情报的价值毋庸置疑。它无法立刻扭转军事实力的绝对劣势,但它给绝望的防御态势,注入了一丝冰冷的、属于谋略层面的氧气——面对一个庞然大物,正面抗衡是愚蠢的,但若其关节僵硬、反应迟缓,那么闪转腾挪的空间便可能存在。

会议结束后,林溪没有立刻返回“乐园”原型机基地。她站在观测台的巨大琉璃窗前,望着窗外玉京人造穹顶模拟出的黯淡星空。郑烨走到她身边,递给她一管浓缩营养素液。“压压惊,林总工。真正的硬仗还没开始呢。”
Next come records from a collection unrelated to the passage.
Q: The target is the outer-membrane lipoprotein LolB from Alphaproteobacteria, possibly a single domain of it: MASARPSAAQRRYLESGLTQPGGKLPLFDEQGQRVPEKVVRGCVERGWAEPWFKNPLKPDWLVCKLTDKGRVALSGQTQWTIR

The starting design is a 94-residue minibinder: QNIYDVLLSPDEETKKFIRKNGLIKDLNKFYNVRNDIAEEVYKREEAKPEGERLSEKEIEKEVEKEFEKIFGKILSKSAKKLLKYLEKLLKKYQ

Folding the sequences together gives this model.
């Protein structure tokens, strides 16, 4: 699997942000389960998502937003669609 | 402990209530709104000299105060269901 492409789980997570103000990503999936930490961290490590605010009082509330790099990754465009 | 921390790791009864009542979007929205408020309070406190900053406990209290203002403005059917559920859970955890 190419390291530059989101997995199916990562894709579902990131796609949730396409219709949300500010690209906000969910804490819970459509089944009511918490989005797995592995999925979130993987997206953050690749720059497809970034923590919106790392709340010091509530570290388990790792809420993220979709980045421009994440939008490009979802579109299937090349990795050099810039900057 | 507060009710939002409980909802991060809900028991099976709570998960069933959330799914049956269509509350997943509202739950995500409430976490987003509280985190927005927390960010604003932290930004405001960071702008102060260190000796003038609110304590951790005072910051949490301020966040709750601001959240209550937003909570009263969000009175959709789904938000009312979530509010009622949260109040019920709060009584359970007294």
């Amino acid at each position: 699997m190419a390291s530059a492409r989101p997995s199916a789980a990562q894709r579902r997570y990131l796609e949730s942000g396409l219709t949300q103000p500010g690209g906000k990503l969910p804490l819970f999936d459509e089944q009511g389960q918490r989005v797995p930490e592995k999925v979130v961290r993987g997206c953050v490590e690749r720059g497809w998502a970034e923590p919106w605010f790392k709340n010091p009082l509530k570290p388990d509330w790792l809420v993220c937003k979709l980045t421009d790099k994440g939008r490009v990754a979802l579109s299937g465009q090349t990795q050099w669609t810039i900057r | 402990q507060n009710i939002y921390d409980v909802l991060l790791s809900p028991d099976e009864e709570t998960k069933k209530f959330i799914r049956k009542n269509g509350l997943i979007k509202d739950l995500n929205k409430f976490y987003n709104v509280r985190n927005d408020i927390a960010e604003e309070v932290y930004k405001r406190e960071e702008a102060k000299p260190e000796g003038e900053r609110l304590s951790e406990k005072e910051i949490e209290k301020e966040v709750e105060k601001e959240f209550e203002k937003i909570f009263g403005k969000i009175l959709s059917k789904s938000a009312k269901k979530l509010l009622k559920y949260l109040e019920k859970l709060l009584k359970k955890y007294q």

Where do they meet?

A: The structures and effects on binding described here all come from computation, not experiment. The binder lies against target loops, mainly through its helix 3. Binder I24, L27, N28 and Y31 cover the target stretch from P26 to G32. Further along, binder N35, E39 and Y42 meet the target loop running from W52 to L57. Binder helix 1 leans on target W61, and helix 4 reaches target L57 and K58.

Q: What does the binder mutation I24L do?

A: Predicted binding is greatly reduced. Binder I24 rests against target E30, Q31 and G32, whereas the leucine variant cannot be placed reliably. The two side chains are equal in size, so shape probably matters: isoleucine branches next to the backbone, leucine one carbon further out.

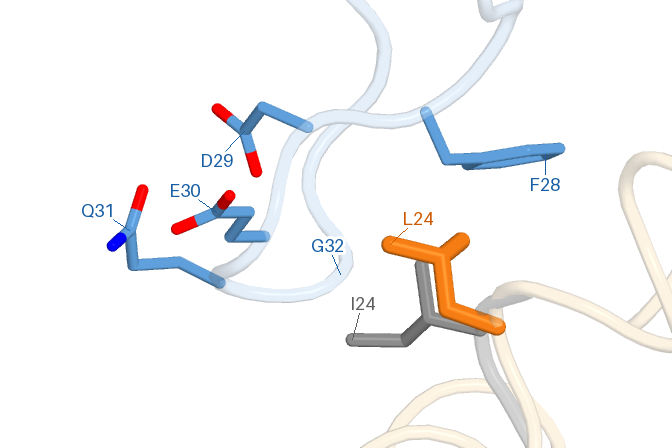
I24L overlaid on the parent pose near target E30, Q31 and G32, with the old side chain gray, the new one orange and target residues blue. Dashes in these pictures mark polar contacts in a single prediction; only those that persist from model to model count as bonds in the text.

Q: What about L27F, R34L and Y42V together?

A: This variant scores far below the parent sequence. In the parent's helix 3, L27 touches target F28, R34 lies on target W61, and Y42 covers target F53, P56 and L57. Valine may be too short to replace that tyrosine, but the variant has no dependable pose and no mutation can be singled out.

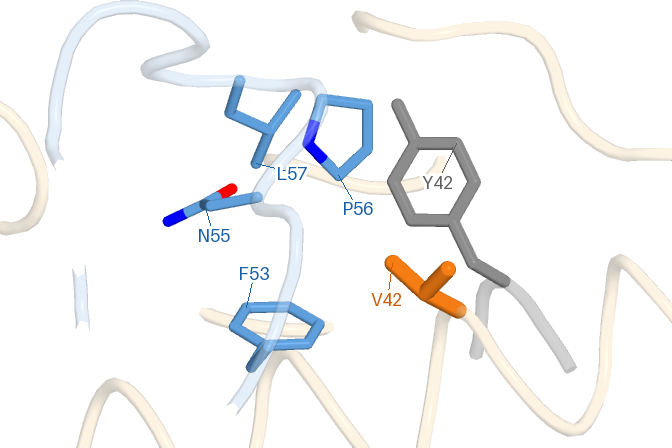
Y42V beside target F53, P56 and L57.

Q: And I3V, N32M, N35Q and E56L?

林溪接过,没有喝。“‘静海’的三万人,后续有情报吗?”

郑烨脸上的轻松神色淡去,摇了摇头:“强制劳动,或者‘再社会化’——按照他们的术语。个体融入‘生产效率’,没有第二种选项。这就是被‘獠牙’咬住的代价。”他顿了顿,声音更低了些,“我留学时认识的一个谐律交换生,后来……也被一种类似的方式‘融合’了。那种看着一个鲜活的‘自我’被无声无息抹掉的感觉……比直接的炮火更让人发冷。”

林溪沉默片刻,将营养素液握在手里,冰冷的管壁汲取着她掌心的温度。“所以,我们点燃的这点火,”她看着窗外,仿佛能穿透虚空,看到柯伊伯带那些正在集结的钢铁阴影,“不只是为了照亮自己,也是为了……不让那种冰冷的‘融合’,成为这片星域唯一的选择。”

郑烨顺着她的目光望去,嘿然一笑,那笑容里带着惯有的、混不吝的底色,却也有一份认同:“是啊,就算成不了咬人的獠牙,至少……也得是块崩掉他们牙口的硬骨头。”

星海之中,猎食者的阴影已然投下,轮廓清晰,锋芒刺骨。而在阴影笼罩的“鱼缸”残骸里,刚刚学会擦燃火石的幸存者,正攥着那微弱的、灼热的火种,第一次清晰地丈量着自己与那副“獠牙”之间的距离,以及,那冰冷金属光泽下,可能存在的、细微的裂痕。